Kontribusi Bisnis Non-Media Terus Meningkat
Transformasi yang dilakukan mulai menunjukkan hasil. Jika pada 2023 pendapatan dari aktivitas brand ambassador masih menyumbang sekitar 24 persen, maka pada 2025 porsinya berhasil ditekan menjadi sekitar 14 persen.
Sebaliknya, lini usaha di luar media justru tumbuh signifikan. Sepanjang 2025, sekitar 51,76 persen total pendapatan perseroan berasal dari bisnis non-media, mulai dari pengembangan intellectual property (IP), penyelenggaraan event hingga berbagai sektor kreatif lainnya.

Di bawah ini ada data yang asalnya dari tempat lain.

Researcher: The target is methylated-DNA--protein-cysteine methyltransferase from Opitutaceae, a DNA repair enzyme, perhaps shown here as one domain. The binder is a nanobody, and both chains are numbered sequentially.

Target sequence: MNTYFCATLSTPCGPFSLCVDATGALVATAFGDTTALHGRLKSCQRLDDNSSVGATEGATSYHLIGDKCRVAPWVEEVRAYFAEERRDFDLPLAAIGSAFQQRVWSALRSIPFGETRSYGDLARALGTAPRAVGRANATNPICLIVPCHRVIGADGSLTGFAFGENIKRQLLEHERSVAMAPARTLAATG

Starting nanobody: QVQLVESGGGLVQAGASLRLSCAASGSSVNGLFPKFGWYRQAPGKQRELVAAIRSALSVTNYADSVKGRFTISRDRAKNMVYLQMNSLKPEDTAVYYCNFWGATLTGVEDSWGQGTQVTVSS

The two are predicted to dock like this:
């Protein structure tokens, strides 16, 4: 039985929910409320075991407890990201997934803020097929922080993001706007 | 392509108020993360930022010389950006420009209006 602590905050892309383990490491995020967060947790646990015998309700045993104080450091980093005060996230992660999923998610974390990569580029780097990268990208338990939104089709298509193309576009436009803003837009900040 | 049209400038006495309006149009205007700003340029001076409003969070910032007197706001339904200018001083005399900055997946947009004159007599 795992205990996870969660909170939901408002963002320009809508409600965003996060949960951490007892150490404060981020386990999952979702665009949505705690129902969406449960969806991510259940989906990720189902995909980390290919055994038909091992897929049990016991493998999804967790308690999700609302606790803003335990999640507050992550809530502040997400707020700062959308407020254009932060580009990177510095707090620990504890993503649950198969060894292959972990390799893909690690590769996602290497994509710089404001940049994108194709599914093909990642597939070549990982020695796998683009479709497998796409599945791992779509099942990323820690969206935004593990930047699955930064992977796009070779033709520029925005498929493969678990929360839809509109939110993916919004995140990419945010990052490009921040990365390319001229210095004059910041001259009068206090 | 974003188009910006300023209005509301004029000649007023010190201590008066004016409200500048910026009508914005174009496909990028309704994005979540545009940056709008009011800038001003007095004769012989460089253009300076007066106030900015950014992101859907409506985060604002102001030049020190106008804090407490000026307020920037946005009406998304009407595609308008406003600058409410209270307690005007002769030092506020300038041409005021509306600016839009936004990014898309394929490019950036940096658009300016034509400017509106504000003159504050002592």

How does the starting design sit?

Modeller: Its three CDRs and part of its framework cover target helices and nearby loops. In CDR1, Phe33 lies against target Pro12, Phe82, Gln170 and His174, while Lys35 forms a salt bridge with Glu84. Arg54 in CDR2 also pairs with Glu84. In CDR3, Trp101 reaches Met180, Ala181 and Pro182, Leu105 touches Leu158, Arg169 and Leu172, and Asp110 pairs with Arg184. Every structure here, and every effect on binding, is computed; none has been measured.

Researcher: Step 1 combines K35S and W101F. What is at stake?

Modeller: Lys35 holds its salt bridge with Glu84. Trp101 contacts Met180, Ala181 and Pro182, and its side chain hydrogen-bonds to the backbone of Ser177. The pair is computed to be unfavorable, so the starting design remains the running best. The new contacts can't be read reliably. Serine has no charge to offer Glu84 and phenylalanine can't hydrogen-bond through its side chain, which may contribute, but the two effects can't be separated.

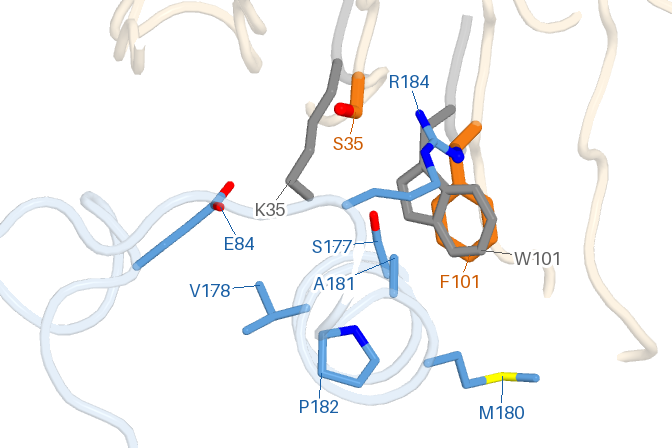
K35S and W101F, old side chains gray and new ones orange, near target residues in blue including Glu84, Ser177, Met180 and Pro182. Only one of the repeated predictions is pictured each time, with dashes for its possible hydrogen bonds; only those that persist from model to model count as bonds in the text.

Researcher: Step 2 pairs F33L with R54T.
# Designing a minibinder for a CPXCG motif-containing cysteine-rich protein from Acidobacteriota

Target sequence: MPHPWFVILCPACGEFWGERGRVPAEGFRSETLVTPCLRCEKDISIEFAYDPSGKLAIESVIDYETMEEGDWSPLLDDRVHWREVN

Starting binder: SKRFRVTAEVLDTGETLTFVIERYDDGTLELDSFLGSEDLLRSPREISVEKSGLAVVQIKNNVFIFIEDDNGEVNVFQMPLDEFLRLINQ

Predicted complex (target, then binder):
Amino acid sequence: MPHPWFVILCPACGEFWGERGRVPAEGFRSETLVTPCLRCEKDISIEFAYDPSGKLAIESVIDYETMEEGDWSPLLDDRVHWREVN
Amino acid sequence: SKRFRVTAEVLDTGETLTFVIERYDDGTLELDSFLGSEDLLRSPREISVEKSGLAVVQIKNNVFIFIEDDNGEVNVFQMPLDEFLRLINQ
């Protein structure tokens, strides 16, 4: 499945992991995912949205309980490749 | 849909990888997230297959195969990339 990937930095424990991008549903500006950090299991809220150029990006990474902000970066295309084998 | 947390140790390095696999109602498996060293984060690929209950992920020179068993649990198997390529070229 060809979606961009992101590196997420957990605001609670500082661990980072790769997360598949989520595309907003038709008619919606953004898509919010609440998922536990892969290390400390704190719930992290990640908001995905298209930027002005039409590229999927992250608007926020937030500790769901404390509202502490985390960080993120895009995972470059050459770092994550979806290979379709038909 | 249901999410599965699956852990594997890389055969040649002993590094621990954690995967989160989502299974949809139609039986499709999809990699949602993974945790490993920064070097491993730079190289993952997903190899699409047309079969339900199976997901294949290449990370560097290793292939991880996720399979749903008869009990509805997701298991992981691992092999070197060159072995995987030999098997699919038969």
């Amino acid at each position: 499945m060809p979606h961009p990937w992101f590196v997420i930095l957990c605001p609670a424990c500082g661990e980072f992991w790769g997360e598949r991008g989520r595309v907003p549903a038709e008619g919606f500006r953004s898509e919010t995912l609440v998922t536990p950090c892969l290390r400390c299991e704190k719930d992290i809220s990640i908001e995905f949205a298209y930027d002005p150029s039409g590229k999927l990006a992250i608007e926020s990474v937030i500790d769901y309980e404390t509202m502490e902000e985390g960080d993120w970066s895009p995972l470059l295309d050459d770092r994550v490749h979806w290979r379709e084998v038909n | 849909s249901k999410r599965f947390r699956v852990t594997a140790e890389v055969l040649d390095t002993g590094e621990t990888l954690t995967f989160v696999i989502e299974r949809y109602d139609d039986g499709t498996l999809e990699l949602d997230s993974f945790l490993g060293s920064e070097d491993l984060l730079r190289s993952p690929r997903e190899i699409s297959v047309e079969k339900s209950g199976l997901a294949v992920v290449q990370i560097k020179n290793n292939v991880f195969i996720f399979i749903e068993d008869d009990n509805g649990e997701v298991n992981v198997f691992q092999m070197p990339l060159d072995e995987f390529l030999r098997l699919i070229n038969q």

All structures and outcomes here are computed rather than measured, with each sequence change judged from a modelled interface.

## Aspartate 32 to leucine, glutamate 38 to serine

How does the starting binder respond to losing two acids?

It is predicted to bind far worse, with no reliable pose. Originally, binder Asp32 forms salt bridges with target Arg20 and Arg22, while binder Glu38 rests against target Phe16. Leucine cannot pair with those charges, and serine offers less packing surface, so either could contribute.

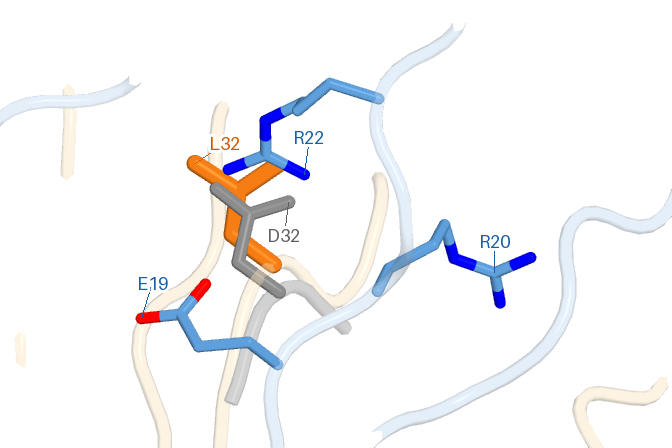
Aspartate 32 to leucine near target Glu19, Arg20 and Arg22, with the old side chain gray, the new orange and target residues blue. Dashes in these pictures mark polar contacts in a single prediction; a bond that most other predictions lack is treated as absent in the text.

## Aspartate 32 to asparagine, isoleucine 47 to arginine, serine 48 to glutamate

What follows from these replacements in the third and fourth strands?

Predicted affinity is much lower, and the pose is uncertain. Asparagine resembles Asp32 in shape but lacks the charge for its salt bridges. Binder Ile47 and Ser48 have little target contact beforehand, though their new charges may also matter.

RANS juga akan mempercepat pengembangan produk berbasis hak kekayaan intelektual serta pemanfaatan teknologi artificial intelligence (AI) untuk mendukung ekspansi bisnis.
Pendapatan Turun, Strategi Jangka Panjang Tetap Berjalan
Berdasarkan laporan keuangan perusahaan, pendapatan RANS memang mengalami penurunan dalam tiga tahun terakhir.
Pada 2024, pendapatan tercatat sekitar Rp410,50 miliar, lebih rendah dibandingkan tahun sebelumnya yang mencapai Rp437,81 miliar. Penurunan kembali terjadi pada 2025 menjadi sekitar Rp353,38 miliar.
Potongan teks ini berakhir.